Survey participants shared that collaboration with school social workers, non-judgmental interaction, new ideas, resource sharing, and overall mutual support were valuable aspects of meeting as a PLC.
PLC Exit Survey and Results
PLC members who participated in the survey also shared additional topics that they are interested in exploring and learning about such as Trauma-Informed Practices, Assessment, and Self-Care. The leadership team enjoyed the experience and look forward to supporting one another throughout this school year. We invite you all to create your own PLC with school social workers or other education professionals. These are a couple of steps we suggest you take to get the process started.
● Determine the topics you would like to explore
● Set meeting frequency and platform (ex.
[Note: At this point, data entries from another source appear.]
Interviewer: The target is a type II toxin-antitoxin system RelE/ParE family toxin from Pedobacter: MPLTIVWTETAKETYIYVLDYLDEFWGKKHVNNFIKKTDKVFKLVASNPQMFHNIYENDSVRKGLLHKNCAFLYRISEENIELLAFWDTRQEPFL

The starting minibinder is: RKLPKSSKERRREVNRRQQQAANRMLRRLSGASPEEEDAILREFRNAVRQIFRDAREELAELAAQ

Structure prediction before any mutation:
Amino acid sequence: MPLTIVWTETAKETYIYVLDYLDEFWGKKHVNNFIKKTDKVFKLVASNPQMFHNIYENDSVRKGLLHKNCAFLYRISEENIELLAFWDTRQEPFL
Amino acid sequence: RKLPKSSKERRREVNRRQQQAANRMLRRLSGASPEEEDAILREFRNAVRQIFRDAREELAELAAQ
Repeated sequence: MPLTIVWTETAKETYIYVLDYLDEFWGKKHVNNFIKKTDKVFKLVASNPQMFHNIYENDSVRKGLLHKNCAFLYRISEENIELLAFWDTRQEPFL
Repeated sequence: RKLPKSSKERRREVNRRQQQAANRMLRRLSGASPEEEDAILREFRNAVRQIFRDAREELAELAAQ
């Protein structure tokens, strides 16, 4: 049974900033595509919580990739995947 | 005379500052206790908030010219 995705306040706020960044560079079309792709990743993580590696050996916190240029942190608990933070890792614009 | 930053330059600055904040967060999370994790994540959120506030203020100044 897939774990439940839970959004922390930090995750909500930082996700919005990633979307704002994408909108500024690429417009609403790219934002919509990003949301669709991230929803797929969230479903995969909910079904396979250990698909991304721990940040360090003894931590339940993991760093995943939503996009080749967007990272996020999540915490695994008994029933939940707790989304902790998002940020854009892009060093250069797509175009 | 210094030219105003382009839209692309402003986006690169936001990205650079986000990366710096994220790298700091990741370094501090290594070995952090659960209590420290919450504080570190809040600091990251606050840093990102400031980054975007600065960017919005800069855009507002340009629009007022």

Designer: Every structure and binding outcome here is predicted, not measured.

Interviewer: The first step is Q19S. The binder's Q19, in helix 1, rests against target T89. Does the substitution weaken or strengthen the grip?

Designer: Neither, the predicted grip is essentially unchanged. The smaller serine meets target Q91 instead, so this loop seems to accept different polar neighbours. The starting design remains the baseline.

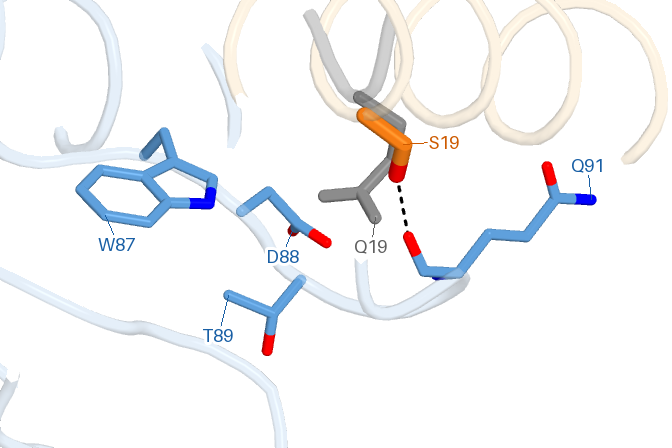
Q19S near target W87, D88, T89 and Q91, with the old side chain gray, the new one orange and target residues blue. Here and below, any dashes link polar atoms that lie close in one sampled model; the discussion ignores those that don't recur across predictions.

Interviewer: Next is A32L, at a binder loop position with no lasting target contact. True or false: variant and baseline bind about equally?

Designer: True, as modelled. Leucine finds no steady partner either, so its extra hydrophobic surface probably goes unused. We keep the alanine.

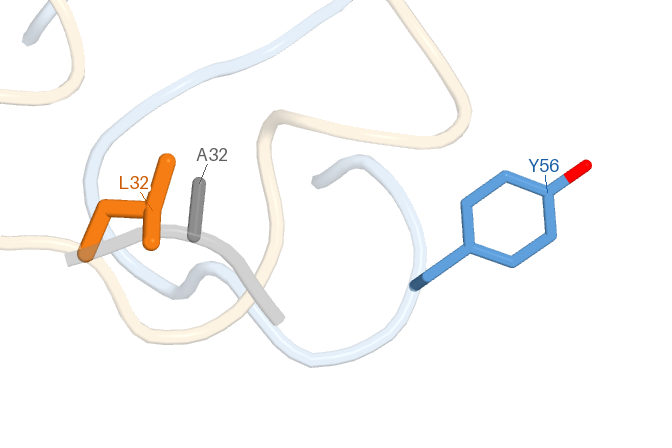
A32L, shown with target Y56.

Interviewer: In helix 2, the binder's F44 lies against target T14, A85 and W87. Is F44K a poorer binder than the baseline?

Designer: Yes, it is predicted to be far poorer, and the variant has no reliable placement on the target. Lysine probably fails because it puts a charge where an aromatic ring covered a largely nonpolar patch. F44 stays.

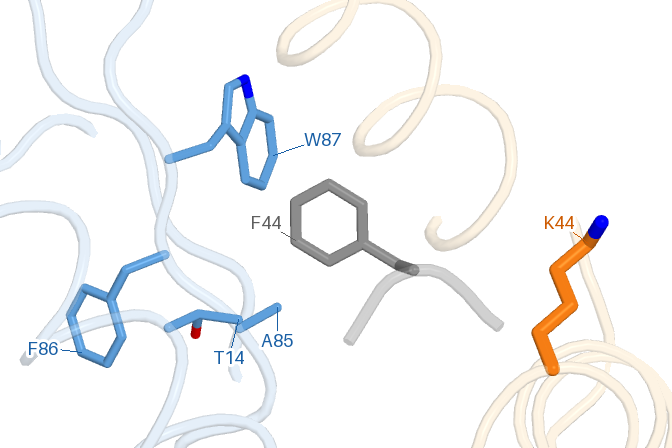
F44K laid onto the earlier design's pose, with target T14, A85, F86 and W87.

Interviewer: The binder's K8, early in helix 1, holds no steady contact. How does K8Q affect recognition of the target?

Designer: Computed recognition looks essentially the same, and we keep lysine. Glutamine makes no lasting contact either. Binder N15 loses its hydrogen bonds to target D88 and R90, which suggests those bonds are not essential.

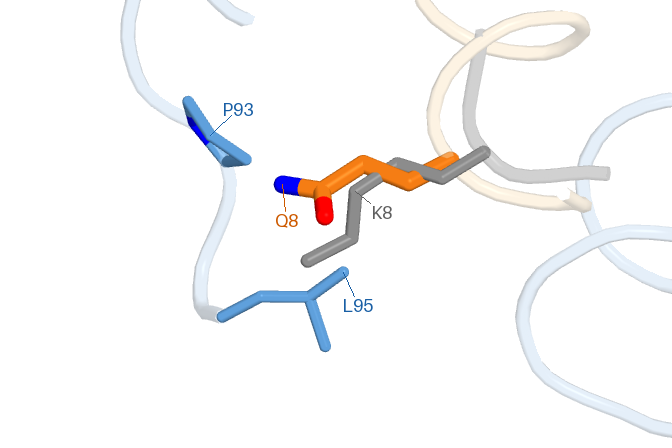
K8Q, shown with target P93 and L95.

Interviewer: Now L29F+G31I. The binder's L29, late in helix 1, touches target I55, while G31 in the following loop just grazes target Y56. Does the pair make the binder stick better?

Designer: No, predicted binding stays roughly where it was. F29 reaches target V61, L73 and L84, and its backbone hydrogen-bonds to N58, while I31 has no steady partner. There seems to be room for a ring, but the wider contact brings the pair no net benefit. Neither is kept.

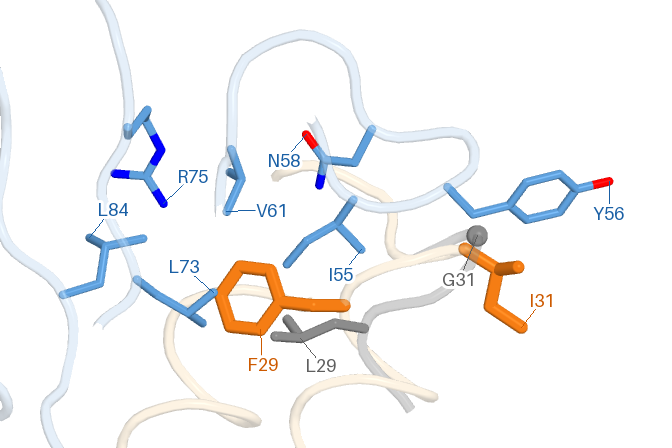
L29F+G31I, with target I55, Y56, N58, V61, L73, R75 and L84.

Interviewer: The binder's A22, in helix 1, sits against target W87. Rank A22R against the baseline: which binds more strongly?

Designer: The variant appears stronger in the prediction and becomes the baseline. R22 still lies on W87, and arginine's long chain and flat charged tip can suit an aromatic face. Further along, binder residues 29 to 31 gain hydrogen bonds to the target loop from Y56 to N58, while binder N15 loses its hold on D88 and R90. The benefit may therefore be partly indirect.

Zoom, Google Meets)
This is the general structure that we utilized, and we believe that everyone had take away’s and enjoyed collaborating to push and support each other to be better clinicians. One PLC team member was so inspired by the process that she started her own Facebook group for Middle School Social Workers that already has 300+ participants. PLCs can foster so many positive and valuable benefits, and it doesn’t cost anything but time and goodwill.
Coming together to tackle shared challenges we face as school social workers operating during a pandemic was a worthwhile and enriching experience. We hope you gained useful insight from this article and will consider participating in or leading your own PLC this school year!